To determine the next best dose adjustment for the patient's hydromorphone Contin, we need to consider the current dosage and the patient's response to the medication. The patient is currently taking 4.5 mg of Hydromorphone Contin in the morning and 9 mg at bedtime, with three daily PRN (as needed) doses of 1 mg hydromorphone immediate release.

Current Dosage and Equianalgesic Ratios

• The patient's total daily dose of hydromorphone Contin is 13.5 mg (4.5 mg + 9 mg).
• The patient is also taking 3 mg of hydromorphone immediate release per day (3 x 1 mg PRN doses).
• According to the study 3, the dose equivalence of immediate-release hydromorphone and once-daily osmotic-controlled extended-release hydromorphone suggests that the same total daily dose of both formulations can provide equivalent analgesia.

Considerations for Dose Adjustment

• The study 4 notes that hydromorphone is metabolized to analgesically inactive metabolites, which can be associated with neuroexcitatory states and other toxicity.
• The study 5 found that hydromorphone-induced tolerance is correlated with analgesic efficacy and treatment protocol, suggesting that continuous infusion treatments may induce more tolerance compared to intermittent treatments.
• The study 6 confirmed the non-inferiority of hydromorphone versus oxycodone in cancer patients, with similar efficacy and safety profiles.

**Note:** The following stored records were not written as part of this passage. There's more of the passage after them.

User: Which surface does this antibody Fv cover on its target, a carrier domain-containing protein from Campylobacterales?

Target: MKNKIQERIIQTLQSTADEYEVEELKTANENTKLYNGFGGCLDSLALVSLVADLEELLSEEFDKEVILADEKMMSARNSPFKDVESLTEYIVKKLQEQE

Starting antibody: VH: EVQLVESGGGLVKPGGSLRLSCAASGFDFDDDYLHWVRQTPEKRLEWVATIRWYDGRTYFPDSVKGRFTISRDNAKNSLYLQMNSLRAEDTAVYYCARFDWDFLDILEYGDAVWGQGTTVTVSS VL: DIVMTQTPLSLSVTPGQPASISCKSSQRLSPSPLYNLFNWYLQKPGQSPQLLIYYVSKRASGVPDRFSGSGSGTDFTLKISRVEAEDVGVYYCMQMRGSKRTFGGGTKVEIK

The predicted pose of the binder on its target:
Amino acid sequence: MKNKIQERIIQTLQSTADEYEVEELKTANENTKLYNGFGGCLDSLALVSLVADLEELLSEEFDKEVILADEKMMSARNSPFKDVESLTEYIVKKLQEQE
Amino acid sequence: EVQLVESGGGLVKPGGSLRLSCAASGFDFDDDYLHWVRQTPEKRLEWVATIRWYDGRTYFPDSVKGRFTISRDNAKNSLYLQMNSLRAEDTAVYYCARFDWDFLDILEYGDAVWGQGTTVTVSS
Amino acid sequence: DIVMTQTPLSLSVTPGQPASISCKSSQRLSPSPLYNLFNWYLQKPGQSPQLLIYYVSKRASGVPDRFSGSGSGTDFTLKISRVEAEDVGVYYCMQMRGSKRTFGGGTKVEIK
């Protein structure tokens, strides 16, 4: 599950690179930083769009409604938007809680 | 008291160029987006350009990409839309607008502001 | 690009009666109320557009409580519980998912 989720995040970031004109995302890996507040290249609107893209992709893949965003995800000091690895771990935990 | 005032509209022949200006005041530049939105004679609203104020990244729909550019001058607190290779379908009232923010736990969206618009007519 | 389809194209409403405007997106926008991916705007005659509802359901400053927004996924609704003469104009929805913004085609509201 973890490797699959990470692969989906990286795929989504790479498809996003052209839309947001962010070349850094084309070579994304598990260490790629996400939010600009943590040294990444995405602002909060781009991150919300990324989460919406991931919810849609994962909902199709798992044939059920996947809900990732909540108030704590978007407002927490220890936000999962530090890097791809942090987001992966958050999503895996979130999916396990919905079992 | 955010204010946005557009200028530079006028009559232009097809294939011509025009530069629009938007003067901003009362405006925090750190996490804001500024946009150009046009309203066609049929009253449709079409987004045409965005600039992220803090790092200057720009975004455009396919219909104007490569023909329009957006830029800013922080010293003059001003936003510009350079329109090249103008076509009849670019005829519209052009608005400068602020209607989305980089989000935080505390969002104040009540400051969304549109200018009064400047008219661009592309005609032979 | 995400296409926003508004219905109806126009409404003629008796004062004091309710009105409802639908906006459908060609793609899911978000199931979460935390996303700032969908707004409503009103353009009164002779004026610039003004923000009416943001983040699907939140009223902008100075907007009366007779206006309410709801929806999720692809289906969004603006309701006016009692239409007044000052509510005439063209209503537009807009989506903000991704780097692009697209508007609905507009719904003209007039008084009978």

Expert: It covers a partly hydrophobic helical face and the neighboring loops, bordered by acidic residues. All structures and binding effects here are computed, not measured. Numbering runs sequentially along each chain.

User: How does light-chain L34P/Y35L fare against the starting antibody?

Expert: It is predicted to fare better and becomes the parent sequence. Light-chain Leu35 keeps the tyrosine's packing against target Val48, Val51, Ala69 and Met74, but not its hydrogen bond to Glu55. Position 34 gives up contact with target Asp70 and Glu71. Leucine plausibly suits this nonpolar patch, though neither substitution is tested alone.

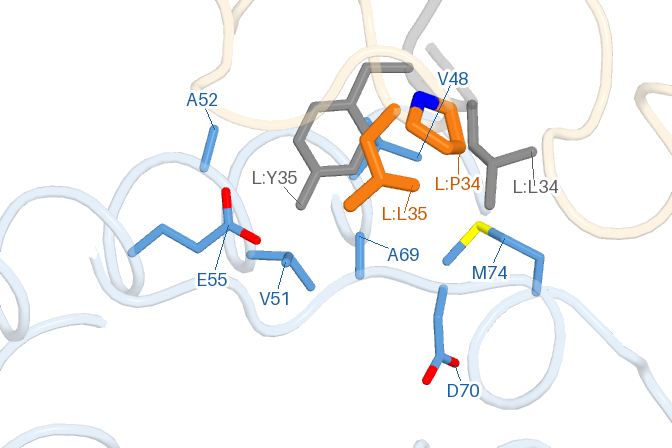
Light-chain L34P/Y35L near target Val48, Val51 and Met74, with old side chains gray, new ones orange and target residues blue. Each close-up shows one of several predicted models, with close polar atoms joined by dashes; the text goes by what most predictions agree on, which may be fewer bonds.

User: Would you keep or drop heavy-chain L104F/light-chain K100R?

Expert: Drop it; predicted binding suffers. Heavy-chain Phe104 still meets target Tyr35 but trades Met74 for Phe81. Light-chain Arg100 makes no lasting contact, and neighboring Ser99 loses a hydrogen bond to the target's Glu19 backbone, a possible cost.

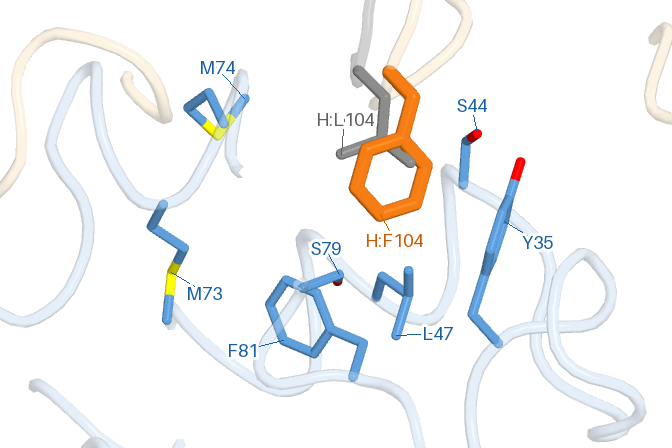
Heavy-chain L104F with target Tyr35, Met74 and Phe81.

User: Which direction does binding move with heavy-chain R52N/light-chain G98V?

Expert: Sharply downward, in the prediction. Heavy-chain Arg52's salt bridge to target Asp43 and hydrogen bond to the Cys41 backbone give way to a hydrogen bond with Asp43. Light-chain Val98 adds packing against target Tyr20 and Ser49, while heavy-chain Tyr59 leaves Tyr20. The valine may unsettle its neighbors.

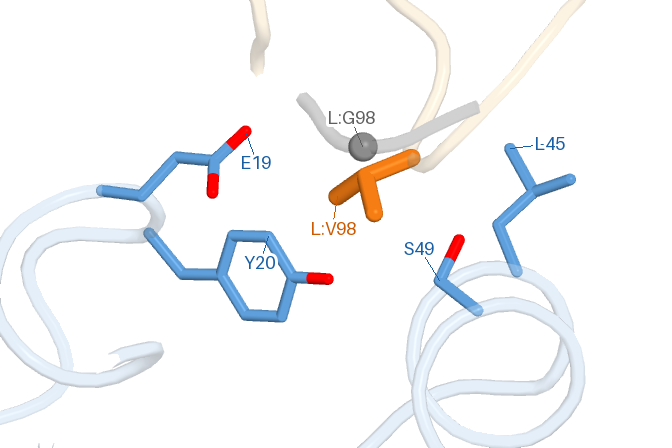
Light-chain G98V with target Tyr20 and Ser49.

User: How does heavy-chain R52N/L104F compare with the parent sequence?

Potential Dose Adjustment Options

• Based on the study 3, the patient's current dose of hydromorphone Contin could be adjusted to a single daily dose of 16.5 mg (13.5 mg + 3 mg), taking into account the equivalent analgesic effect of the immediate-release and extended-release formulations.
• Alternatively, the patient's dose could be adjusted to account for potential tolerance and toxicity, as suggested by the studies 4 and 5.
• However, without further information on the patient's response to the current dosage and any potential side effects, it is difficult to determine the most appropriate dose adjustment.